• Task prompt
The required result is each line of the entries below containing the string "nanobody".

- - -

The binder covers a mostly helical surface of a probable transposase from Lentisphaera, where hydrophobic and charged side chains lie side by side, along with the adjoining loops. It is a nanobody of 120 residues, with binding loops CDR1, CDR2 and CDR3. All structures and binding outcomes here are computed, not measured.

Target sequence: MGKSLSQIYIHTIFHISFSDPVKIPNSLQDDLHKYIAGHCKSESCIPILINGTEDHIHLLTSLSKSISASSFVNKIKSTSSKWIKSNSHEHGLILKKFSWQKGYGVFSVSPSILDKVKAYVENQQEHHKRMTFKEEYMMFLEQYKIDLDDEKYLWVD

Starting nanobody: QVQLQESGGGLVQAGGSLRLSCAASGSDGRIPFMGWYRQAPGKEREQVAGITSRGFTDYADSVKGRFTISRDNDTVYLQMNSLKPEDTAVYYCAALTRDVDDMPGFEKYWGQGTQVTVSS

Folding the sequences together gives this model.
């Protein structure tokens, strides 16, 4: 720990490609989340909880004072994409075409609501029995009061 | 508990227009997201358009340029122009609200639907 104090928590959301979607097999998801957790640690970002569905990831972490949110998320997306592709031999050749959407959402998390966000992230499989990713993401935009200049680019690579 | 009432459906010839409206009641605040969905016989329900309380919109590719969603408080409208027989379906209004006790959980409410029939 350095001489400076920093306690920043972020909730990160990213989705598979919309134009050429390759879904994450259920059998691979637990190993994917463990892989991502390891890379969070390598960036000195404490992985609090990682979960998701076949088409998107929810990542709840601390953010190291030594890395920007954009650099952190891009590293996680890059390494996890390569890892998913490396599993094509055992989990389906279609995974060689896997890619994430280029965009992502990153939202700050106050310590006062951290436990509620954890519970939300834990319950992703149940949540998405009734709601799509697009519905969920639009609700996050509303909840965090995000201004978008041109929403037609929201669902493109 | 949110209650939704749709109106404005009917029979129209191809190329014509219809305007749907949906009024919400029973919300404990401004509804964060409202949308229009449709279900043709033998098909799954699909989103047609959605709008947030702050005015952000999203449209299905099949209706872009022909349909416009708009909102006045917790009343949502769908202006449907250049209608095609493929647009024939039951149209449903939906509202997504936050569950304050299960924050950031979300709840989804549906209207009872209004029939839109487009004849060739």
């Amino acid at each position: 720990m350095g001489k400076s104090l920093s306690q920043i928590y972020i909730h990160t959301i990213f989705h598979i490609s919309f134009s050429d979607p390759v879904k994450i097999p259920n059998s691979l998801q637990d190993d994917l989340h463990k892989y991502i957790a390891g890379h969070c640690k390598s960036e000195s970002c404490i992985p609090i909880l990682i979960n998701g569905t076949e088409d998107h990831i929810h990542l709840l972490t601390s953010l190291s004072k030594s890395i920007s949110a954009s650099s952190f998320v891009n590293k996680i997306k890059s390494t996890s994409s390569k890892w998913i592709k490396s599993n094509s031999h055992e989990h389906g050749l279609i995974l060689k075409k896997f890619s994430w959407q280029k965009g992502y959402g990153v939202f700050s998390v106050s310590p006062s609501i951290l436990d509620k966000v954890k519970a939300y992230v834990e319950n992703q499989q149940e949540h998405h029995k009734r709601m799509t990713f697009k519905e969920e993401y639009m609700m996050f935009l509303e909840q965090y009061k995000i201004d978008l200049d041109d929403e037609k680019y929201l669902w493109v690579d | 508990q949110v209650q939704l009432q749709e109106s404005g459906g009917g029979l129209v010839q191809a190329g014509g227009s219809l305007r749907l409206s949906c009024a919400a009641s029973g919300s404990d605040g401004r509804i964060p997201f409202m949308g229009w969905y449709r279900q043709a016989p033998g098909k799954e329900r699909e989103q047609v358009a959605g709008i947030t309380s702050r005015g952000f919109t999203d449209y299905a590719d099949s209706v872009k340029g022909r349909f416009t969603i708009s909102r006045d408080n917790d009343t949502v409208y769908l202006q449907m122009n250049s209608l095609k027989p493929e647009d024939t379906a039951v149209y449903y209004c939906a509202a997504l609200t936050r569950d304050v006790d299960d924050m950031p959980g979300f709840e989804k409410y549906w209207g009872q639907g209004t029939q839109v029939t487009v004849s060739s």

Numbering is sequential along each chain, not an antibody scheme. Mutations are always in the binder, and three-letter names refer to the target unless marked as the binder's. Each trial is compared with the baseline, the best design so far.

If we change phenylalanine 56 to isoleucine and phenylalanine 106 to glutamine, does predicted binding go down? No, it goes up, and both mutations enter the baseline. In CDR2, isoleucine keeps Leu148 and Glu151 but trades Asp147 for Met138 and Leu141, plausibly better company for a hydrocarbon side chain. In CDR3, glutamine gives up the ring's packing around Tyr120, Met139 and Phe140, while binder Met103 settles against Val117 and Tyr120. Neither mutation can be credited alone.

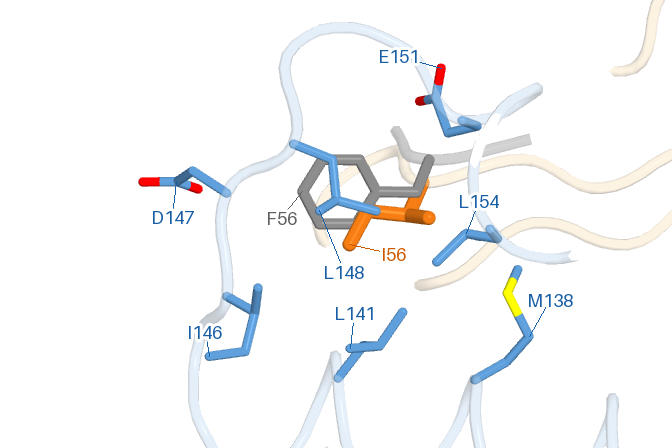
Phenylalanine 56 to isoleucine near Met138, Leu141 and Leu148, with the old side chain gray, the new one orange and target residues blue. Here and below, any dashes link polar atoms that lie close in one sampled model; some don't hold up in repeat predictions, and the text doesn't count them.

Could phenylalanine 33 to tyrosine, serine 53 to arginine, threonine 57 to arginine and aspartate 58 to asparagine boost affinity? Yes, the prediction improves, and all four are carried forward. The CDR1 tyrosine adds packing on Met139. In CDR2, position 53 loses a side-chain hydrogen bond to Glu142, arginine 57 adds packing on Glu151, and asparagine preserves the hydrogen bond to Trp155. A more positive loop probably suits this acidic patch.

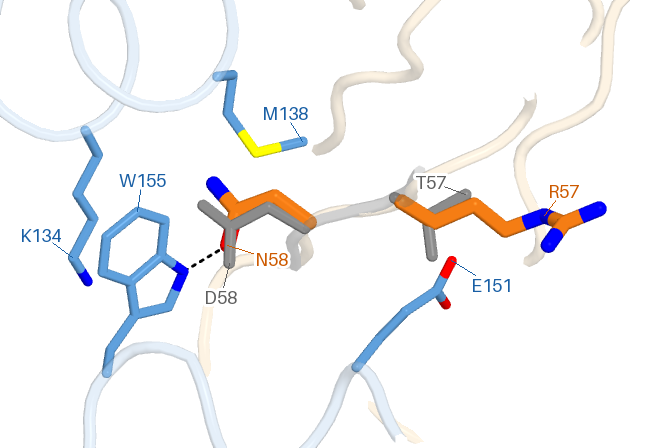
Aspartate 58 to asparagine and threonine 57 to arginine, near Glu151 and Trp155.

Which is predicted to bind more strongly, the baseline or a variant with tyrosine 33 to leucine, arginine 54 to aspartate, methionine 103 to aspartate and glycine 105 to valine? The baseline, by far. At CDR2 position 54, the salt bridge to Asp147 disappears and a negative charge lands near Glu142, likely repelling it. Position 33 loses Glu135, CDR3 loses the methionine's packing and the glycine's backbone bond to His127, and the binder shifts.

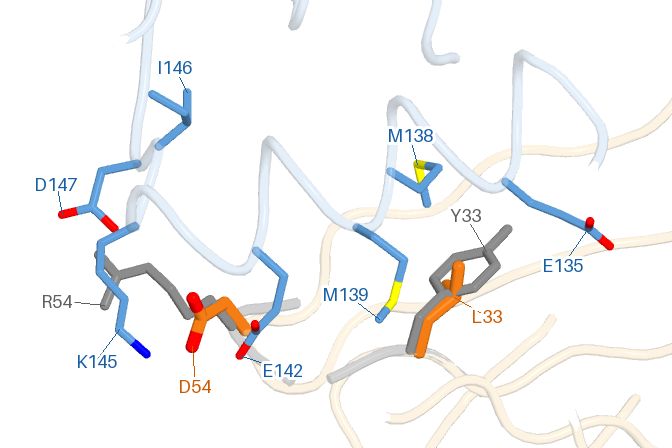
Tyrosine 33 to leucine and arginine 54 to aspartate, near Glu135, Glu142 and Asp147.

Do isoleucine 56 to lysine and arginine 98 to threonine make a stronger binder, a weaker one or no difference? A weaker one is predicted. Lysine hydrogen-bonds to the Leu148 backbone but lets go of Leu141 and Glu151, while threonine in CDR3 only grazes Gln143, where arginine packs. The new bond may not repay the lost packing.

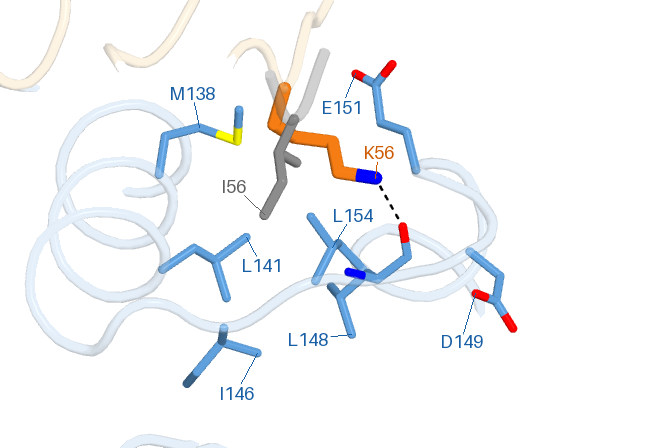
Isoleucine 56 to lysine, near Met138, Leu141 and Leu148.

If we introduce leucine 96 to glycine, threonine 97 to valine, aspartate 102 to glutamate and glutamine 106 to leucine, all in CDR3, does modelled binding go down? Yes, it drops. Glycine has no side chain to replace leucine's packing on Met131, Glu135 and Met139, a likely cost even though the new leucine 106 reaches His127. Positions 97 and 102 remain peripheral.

- - -

• Answer to this exercise
The binder covers a mostly helical surface of a probable transposase from Lentisphaera, where hydrophobic and charged side chains lie side by side, along with the adjoining loops. It is a nanobody of 120 residues, with binding loops CDR1, CDR2 and CDR3. All structures and binding outcomes here are computed, not measured.
Starting nanobody: QVQLQESGGGLVQAGGSLRLSCAASGSDGRIPFMGWYRQAPGKEREQVAGITSRGFTDYADSVKGRFTISRDNDTVYLQMNSLKPEDTAVYYCAALTRDVDDMPGFEKYWGQGTQVTVSS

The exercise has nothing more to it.